The working of the AI algorithms in tackling coronavirus
The BlueDot AI platform relies on enormous amounts of data, natural language processing, and machine learning in detecting the outbreak. The AI program pulls data from various sources such as official public health data, airline ticketing, digital media, livestock health reports, and population data. The program looks for a cluster of symptoms that might indicate a concentration of the disease within an area. The BlueDot program can analyze data in over 65 languages. Airline ticketing information helps predict where the infected people might be travelling to. In the case of the spread of the coronavirus, BlueDot was able to identify that most of the infected people were travelling to Bangkok, Hong Kong, Tokyo, Taipei, Phuket, Seoul, and Singapore. These cities are among the list of places to have the highest number of coronavirus cases outside China.
Apart from the prediction of the coronavirus outbreak, the BlueDot program also successfully predicted other disease outbreaks such as the Zika outbreak in Florida in 2016 and the Ebola outbreak in West Africa in 2014. Kamran Khan, founder and CEO of BlueDot and professor of medicine and public health at the University of Toronto, says that the program was inspired by the SARS outbreak when he worked as an epidemiologist in Toronto.
Possible shortcomings of the AI program
Although the program has been successful, the technology needs human interventions to make a conclusive decision. There is also the possibility of the program detecting false positives, which would lead to hysteria if not adequately investigated. Additionally, the problem of inaccurate data and inadequate training could undermine the effectiveness of the program. Despite these shortcomings, the program plays a crucial role in complementing human efforts in analyzing the massive amounts of data. The AI program also assists in focusing efforts on areas that are at a higher risk of having an outbreak.
Other players capitalizing on AI to combat coronavirus
Other tech companies are utilizing the advantages of big data to help in combating the spread of coronavirus. Researchers have created various AI algorithms that can help track the spread of infectious diseases in real-time. AI algorithms are helping understand how various preventive measures can affect the spread of the virus. AI is also playing a pivotal role in the creation of the treatment of coronavirus. Other companies utilizing big data in combating the spread of coronavirus include Metabiota and Nanox. Nanox has created a digital X-ray system that utilizes AI cloud-based software to diagnose new disease infections. The Israeli-based firm can produce an early diagnosis by utilizing massive image database of infections, radiologist matching, professional diagnostic reviews, and annotations, as well as assistive AI technology. The company has developed standalone X-ray machines in airports that can help test thousands of people in a day. The company has already received $26 million strategic investment from Foxconn as well as thousands of orders of its equipment from countries such as Australia, New Zealand, and Norway.

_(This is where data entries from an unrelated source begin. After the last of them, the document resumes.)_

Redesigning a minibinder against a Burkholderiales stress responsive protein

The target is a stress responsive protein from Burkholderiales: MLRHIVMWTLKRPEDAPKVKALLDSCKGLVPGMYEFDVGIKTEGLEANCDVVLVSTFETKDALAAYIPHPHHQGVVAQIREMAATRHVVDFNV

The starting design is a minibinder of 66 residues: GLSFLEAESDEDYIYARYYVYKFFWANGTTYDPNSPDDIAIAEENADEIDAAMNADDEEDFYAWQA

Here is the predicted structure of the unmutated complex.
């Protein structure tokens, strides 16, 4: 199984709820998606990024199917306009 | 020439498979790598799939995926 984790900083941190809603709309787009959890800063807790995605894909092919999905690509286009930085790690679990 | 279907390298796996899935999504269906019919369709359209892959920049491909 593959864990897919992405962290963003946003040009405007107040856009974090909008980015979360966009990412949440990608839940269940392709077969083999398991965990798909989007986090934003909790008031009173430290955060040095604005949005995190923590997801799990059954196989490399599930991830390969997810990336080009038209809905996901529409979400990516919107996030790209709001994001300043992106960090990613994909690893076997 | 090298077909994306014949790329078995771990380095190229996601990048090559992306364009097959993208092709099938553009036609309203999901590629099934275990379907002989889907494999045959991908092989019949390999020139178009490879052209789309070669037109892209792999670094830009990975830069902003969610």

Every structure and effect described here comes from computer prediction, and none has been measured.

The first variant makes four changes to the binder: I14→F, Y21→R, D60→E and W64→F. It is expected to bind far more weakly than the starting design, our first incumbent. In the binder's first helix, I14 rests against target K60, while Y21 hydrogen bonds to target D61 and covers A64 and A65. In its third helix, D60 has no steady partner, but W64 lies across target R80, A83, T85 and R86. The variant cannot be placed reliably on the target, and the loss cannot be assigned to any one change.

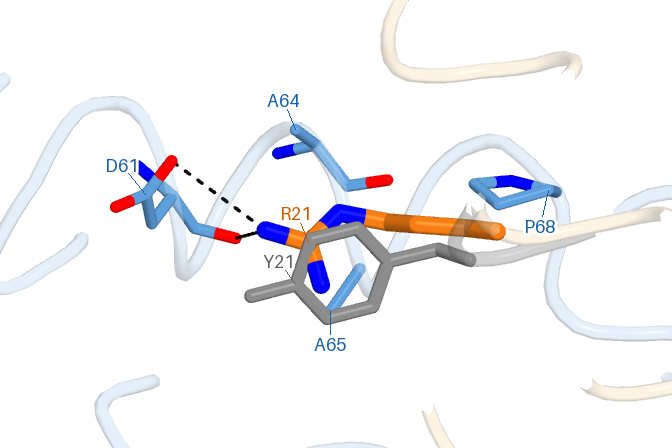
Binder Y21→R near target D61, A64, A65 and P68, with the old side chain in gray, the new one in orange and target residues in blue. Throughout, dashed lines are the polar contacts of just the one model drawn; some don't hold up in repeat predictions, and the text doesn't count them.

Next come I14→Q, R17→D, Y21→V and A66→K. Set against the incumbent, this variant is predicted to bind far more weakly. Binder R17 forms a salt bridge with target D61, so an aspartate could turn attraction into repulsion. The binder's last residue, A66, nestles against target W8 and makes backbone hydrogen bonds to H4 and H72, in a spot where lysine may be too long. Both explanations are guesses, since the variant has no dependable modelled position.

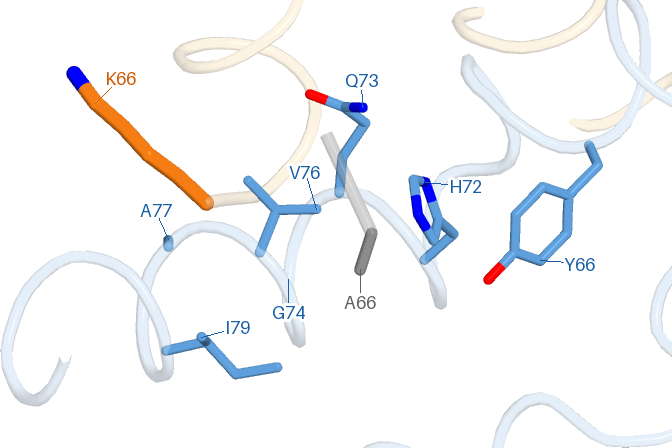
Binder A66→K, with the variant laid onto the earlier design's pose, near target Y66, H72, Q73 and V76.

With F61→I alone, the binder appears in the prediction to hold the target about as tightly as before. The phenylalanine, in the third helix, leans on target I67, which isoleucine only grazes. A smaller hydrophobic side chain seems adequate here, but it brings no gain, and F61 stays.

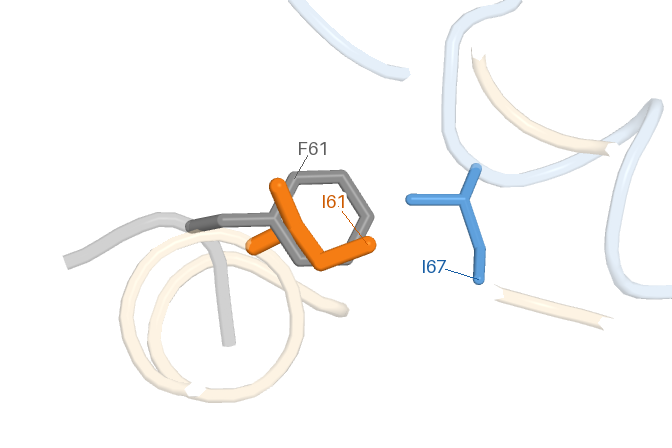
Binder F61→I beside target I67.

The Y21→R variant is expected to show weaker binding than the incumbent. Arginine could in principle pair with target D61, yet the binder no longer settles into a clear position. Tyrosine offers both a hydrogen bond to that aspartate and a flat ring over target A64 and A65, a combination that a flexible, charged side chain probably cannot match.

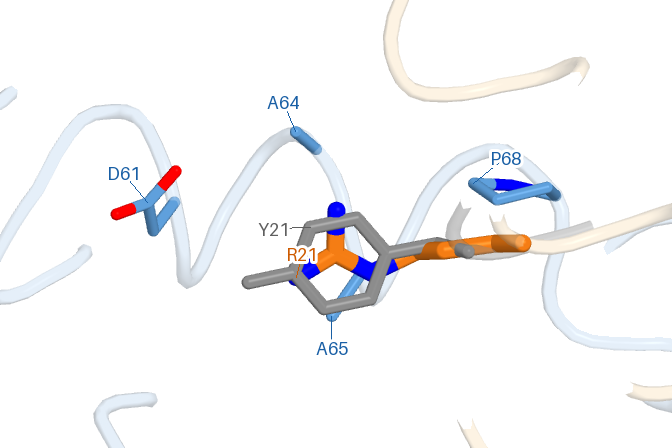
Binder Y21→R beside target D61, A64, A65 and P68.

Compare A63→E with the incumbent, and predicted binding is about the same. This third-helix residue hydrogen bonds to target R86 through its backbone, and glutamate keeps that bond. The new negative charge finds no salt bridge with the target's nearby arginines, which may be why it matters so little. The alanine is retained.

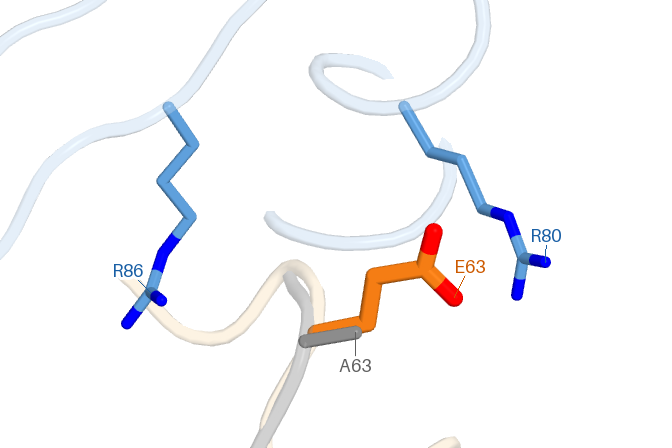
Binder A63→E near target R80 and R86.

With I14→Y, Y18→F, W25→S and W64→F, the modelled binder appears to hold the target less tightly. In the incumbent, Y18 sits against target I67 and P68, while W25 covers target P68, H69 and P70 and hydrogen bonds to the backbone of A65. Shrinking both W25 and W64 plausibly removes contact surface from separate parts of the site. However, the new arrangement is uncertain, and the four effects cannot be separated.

Possible ethical conflicts in the use of AI against coronavirus
Like other technologies, the use of AI will raise various ethical issues. The possibility of the technology resulting in practices such as digital redlining is raising ethical concerns. This situation could arise if the AI systems fail to include data from marginalized areas heavily affected by the virus, hence denying the people access to health intervention. Such areas have low infiltration of digital technology, thus preventing their data from appearing in analyses. Issues such as privacy and access to social media data could also raise concerns over possible misuse of the data. Additionally, the lack of an explicit mechanism of obtaining permission from the users, as well as the lack of clarity over the type of data being collected, could raise ethical concerns. Health concerns due to the exposure to technologies such as x-rays are also of ethical considerations.